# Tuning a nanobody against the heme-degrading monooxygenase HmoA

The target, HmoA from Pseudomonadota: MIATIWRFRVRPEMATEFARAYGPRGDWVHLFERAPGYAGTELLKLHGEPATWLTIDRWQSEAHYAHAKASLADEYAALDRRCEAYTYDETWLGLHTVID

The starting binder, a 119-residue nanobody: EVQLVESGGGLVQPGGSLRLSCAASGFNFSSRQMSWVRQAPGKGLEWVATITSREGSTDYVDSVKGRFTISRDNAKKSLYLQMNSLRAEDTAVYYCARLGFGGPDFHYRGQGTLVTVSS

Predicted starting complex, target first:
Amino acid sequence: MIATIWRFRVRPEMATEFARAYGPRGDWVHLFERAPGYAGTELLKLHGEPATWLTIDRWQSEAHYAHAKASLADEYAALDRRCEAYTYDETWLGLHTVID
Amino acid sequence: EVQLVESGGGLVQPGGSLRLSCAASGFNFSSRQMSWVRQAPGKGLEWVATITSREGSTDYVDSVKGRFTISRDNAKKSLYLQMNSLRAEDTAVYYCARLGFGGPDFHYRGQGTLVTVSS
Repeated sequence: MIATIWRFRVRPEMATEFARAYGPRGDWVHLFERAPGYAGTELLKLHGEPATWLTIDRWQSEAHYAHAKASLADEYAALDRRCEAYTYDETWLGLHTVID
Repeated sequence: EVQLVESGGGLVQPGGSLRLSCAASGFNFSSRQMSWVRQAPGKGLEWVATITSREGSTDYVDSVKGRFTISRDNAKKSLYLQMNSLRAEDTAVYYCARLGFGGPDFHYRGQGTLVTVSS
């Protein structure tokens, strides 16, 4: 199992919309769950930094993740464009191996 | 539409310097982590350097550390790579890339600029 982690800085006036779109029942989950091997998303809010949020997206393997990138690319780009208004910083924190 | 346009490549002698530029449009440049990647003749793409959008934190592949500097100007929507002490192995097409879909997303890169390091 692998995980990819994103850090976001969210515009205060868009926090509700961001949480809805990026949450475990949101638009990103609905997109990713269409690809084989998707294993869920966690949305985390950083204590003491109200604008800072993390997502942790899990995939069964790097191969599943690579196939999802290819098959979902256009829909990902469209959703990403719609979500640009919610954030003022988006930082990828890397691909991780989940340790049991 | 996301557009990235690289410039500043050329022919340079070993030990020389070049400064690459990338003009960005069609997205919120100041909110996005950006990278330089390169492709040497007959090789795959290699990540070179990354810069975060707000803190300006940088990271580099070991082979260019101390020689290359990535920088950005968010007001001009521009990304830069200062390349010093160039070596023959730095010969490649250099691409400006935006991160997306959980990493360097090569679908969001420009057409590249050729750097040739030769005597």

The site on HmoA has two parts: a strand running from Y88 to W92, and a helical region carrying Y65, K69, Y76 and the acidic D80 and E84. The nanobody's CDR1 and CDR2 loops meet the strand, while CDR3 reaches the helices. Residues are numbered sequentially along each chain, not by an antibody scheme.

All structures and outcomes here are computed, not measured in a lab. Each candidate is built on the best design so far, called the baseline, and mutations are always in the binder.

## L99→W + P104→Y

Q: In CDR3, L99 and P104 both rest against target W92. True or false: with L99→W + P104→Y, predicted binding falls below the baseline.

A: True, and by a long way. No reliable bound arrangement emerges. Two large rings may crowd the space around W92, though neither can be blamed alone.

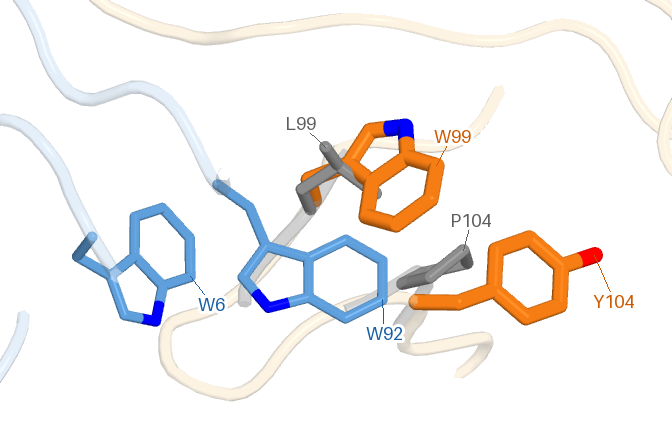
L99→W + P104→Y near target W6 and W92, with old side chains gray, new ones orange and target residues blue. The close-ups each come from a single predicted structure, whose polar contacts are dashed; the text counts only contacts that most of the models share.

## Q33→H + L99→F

---

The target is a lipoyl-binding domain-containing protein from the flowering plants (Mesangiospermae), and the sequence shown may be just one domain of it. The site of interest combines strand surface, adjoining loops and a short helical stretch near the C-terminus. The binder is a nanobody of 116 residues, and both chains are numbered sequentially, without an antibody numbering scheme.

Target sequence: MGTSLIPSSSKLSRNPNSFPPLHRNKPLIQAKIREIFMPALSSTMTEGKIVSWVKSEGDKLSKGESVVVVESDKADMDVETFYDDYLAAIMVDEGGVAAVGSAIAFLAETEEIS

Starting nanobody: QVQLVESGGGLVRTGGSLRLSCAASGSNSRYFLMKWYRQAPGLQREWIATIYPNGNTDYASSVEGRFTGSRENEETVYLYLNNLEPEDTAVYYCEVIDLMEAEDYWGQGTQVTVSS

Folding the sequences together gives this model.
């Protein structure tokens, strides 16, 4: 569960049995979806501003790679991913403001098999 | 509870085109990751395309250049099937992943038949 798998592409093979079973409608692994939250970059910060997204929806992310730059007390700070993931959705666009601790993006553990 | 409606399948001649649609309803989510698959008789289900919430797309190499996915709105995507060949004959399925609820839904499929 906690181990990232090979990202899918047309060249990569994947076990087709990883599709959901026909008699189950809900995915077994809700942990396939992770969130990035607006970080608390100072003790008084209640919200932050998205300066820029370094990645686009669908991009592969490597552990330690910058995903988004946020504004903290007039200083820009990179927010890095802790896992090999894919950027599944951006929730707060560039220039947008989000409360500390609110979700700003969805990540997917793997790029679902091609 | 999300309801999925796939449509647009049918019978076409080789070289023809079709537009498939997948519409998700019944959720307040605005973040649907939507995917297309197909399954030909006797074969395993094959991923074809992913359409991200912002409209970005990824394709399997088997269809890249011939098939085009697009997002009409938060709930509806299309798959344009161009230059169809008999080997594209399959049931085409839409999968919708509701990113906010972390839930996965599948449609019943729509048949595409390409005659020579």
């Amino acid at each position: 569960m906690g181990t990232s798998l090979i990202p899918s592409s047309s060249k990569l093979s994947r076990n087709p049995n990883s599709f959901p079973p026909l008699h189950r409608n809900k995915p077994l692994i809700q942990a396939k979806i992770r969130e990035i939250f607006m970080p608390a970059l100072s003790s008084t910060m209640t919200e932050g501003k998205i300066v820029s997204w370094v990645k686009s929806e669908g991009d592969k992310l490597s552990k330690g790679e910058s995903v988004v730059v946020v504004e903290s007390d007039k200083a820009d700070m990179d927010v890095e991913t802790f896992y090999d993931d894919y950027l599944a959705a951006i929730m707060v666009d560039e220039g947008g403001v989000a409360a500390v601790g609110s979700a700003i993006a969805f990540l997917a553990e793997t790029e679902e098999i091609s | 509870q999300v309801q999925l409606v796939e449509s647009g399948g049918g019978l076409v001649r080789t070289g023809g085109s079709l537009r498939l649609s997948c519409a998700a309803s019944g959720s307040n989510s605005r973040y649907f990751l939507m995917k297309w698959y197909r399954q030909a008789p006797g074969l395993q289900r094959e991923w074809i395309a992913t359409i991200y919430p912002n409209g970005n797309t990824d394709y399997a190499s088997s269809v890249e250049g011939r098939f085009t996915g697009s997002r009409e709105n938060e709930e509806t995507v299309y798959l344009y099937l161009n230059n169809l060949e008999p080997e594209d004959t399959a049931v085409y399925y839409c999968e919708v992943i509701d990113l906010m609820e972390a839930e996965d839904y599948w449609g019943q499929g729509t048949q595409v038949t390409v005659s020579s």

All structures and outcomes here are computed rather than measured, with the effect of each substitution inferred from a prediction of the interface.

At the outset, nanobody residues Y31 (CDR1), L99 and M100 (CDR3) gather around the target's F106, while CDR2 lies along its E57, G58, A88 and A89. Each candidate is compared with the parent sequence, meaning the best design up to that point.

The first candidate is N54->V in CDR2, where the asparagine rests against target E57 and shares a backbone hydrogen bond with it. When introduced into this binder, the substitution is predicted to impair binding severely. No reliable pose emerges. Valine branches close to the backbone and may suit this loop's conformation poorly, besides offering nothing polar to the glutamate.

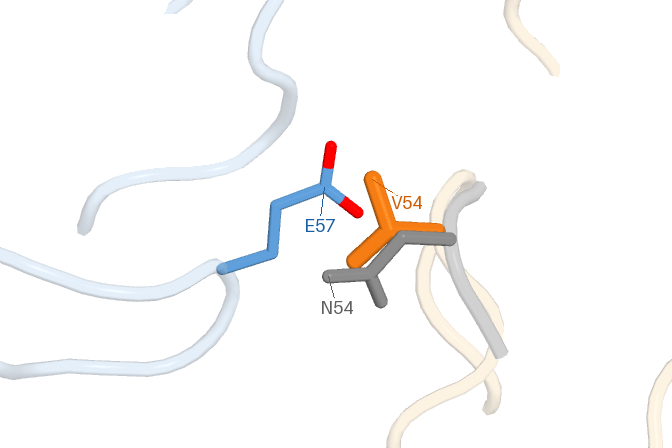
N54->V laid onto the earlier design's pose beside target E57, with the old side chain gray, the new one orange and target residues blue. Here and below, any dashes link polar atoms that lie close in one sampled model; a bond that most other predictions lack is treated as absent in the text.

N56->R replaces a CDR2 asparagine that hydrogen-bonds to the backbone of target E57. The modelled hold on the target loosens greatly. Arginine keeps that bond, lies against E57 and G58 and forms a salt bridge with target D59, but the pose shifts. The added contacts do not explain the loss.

==

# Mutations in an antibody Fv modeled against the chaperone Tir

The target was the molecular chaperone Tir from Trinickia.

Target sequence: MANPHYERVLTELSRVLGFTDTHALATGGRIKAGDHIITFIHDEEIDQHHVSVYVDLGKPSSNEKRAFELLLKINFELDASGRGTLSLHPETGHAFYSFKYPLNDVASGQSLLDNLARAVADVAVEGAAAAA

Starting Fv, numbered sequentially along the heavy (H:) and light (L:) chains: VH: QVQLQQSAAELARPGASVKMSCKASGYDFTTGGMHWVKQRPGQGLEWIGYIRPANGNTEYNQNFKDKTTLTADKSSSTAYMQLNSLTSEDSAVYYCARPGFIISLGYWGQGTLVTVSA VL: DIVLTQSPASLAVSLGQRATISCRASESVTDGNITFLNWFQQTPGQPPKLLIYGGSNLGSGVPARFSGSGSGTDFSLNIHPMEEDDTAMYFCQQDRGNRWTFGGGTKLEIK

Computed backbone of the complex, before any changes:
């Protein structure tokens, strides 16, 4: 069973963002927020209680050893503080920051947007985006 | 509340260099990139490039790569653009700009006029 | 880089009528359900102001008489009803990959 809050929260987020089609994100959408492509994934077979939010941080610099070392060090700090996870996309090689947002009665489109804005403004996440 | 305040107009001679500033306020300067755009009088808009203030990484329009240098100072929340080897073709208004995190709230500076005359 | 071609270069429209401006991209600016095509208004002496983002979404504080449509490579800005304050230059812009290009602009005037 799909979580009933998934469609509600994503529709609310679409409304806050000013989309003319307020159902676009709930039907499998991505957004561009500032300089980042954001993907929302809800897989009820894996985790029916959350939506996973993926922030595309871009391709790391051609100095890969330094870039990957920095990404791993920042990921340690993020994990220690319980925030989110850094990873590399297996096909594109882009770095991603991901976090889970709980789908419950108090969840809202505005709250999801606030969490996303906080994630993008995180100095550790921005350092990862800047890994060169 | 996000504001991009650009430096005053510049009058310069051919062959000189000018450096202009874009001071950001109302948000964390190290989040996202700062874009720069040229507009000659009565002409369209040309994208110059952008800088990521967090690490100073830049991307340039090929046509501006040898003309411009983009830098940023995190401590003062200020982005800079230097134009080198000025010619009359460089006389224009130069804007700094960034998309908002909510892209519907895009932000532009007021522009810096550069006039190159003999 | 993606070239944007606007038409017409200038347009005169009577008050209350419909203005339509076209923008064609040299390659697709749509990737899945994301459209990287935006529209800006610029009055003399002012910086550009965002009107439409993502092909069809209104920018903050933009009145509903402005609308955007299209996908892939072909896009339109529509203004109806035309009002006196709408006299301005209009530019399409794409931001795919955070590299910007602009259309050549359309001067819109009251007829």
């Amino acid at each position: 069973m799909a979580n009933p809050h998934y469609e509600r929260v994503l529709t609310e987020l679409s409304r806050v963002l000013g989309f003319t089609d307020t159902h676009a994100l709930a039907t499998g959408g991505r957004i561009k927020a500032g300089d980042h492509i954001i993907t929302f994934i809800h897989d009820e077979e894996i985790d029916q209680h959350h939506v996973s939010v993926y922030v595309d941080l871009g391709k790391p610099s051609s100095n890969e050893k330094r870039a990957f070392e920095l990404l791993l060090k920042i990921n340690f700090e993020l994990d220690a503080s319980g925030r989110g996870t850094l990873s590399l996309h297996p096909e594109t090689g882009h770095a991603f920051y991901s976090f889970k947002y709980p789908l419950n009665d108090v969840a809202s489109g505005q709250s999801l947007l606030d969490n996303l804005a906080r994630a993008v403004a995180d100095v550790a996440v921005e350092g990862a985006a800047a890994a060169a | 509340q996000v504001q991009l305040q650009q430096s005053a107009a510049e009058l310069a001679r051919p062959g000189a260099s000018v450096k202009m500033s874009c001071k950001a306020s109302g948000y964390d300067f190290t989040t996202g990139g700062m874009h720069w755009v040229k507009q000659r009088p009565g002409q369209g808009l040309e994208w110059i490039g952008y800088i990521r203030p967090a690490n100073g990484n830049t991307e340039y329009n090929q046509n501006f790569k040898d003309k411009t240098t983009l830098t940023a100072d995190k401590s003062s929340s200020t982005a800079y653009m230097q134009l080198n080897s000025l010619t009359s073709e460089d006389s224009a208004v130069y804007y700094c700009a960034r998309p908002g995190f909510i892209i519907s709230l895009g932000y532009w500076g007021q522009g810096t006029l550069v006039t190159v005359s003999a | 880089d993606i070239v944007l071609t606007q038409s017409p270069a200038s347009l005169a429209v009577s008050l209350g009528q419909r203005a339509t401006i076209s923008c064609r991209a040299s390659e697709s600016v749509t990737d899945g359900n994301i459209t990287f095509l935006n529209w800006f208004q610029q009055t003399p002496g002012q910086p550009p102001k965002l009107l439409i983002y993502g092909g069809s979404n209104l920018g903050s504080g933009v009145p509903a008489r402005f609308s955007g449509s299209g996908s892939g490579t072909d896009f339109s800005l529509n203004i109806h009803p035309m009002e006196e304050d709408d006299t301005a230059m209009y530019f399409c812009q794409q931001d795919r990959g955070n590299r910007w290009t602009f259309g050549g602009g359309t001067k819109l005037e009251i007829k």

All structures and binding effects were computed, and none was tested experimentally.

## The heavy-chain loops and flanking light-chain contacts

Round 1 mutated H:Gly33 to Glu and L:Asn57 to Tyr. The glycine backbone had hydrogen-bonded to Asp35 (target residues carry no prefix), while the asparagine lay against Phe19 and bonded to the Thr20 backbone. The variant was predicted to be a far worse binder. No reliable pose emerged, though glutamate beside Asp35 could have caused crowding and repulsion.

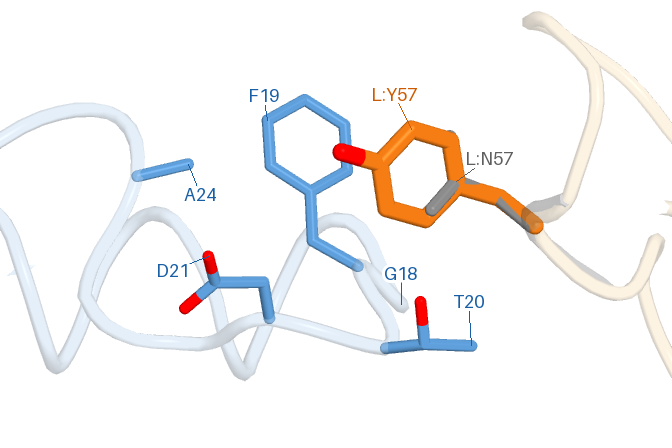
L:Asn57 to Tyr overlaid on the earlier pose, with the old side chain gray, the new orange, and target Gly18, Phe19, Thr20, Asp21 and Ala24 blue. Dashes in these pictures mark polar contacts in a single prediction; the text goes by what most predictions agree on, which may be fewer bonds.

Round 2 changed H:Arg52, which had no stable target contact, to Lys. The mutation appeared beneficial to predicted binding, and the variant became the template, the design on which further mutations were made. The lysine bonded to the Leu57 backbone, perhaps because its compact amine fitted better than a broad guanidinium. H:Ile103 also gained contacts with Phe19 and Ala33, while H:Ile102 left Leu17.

### PROBLEM REQUIREMENTS
Using the data above, reproduce exactly the lines from the line that contains "# Tuning a nanobody" through the line that contains "16, 4: 199992919309769950930094993740464009191996", including both.

### SOLUTION TO THE PROBLEM
# Tuning a nanobody against the heme-degrading monooxygenase HmoA

The target, HmoA from Pseudomonadota: MIATIWRFRVRPEMATEFARAYGPRGDWVHLFERAPGYAGTELLKLHGEPATWLTIDRWQSEAHYAHAKASLADEYAALDRRCEAYTYDETWLGLHTVID

The starting binder, a 119-residue nanobody: EVQLVESGGGLVQPGGSLRLSCAASGFNFSSRQMSWVRQAPGKGLEWVATITSREGSTDYVDSVKGRFTISRDNAKKSLYLQMNSLRAEDTAVYYCARLGFGGPDFHYRGQGTLVTVSS

Predicted starting complex, target first:
Amino acid sequence: MIATIWRFRVRPEMATEFARAYGPRGDWVHLFERAPGYAGTELLKLHGEPATWLTIDRWQSEAHYAHAKASLADEYAALDRRCEAYTYDETWLGLHTVID
Amino acid sequence: EVQLVESGGGLVQPGGSLRLSCAASGFNFSSRQMSWVRQAPGKGLEWVATITSREGSTDYVDSVKGRFTISRDNAKKSLYLQMNSLRAEDTAVYYCARLGFGGPDFHYRGQGTLVTVSS
Repeated sequence: MIATIWRFRVRPEMATEFARAYGPRGDWVHLFERAPGYAGTELLKLHGEPATWLTIDRWQSEAHYAHAKASLADEYAALDRRCEAYTYDETWLGLHTVID
Repeated sequence: EVQLVESGGGLVQPGGSLRLSCAASGFNFSSRQMSWVRQAPGKGLEWVATITSREGSTDYVDSVKGRFTISRDNAKKSLYLQMNSLRAEDTAVYYCARLGFGGPDFHYRGQGTLVTVSS
């Protein structure tokens, strides 16, 4: 199992919309769950930094993740464009191996 | 539409310097982590350097550390790579890339600029 982690800085006036779109029942989950091997998303809010949020997206393997990138690319780009208004910083924190 | 346009490549002698530029449009440049990647003749793409959008934190592949500097100007929507002490192995097409879909997303890169390091 692998995980990819994103850090976001969210515009205060868009926090509700961001949480809805990026949450475990949101638009990103609905997109990713269409690809084989998707294993869920966690949305985390950083204590003491109200604008800072993390997502942790899990995939069964790097191969599943690579196939999802290819098959979902256009829909990902469209959703990403719609979500640009919610954030003022988006930082990828890397691909991780989940340790049991 | 996301557009990235690289410039500043050329022919340079070993030990020389070049400064690459990338003009960005069609997205919120100041909110996005950006990278330089390169492709040497007959090789795959290699990540070179990354810069975060707000803190300006940088990271580099070991082979260019101390020689290359990535920088950005968010007001001009521009990304830069200062390349010093160039070596023959730095010969490649250099691409400006935006991160997306959980990493360097090569679908969001420009057409590249050729750097040739030769005597």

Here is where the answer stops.